GOAL OF THE EXERCISE: Check each line below for the word "This" and give the number of lines that have it, nothing more.

[Saved data entries]
· · · · ·

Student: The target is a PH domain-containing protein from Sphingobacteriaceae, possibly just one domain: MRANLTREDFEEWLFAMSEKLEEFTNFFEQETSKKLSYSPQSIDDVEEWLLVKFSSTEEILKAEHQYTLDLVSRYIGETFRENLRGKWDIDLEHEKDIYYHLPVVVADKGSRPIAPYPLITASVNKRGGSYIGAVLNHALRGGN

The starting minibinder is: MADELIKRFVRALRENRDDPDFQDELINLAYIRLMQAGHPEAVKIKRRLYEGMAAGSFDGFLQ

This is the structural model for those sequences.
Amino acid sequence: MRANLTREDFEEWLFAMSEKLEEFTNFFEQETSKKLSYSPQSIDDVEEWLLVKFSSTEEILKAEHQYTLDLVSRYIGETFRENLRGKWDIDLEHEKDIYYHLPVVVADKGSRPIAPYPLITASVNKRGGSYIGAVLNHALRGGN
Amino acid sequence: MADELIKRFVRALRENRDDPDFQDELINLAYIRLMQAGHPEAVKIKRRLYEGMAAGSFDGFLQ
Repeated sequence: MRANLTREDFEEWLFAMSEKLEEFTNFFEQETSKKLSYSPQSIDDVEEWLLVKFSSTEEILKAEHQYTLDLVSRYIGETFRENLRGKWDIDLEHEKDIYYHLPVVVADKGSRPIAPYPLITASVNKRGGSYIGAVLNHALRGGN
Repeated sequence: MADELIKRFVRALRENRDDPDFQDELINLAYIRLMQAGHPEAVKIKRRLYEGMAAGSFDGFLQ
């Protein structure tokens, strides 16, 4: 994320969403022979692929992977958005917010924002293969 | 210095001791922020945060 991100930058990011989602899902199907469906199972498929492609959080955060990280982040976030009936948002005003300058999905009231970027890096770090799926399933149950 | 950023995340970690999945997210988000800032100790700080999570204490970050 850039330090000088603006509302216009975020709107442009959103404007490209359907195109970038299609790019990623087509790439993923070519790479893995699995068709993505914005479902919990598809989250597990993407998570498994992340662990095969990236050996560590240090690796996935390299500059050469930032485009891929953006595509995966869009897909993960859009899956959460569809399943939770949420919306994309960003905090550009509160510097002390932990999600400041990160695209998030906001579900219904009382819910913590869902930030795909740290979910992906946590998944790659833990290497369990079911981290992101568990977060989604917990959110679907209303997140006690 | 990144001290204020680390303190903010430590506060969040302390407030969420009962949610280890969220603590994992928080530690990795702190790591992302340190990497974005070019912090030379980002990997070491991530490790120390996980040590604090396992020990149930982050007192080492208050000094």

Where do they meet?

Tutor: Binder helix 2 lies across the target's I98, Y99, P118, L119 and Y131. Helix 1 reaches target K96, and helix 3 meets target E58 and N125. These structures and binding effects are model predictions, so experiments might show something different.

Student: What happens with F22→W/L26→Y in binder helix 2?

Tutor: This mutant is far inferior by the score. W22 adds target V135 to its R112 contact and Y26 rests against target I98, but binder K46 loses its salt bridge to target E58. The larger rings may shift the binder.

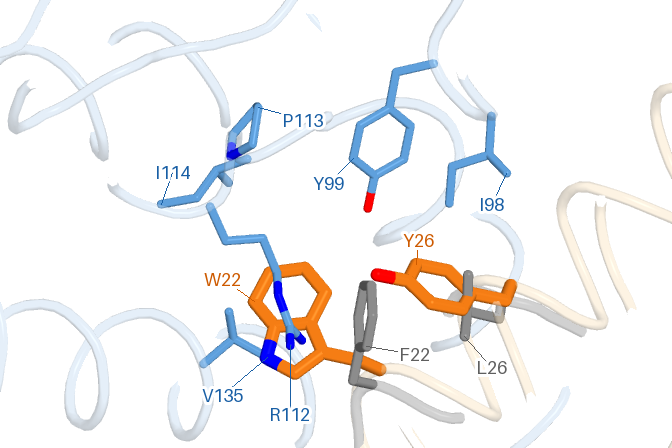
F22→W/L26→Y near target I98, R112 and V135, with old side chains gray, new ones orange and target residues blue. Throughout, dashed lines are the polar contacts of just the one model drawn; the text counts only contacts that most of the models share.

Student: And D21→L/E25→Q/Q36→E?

· · · · ·

TASK RESULT: 2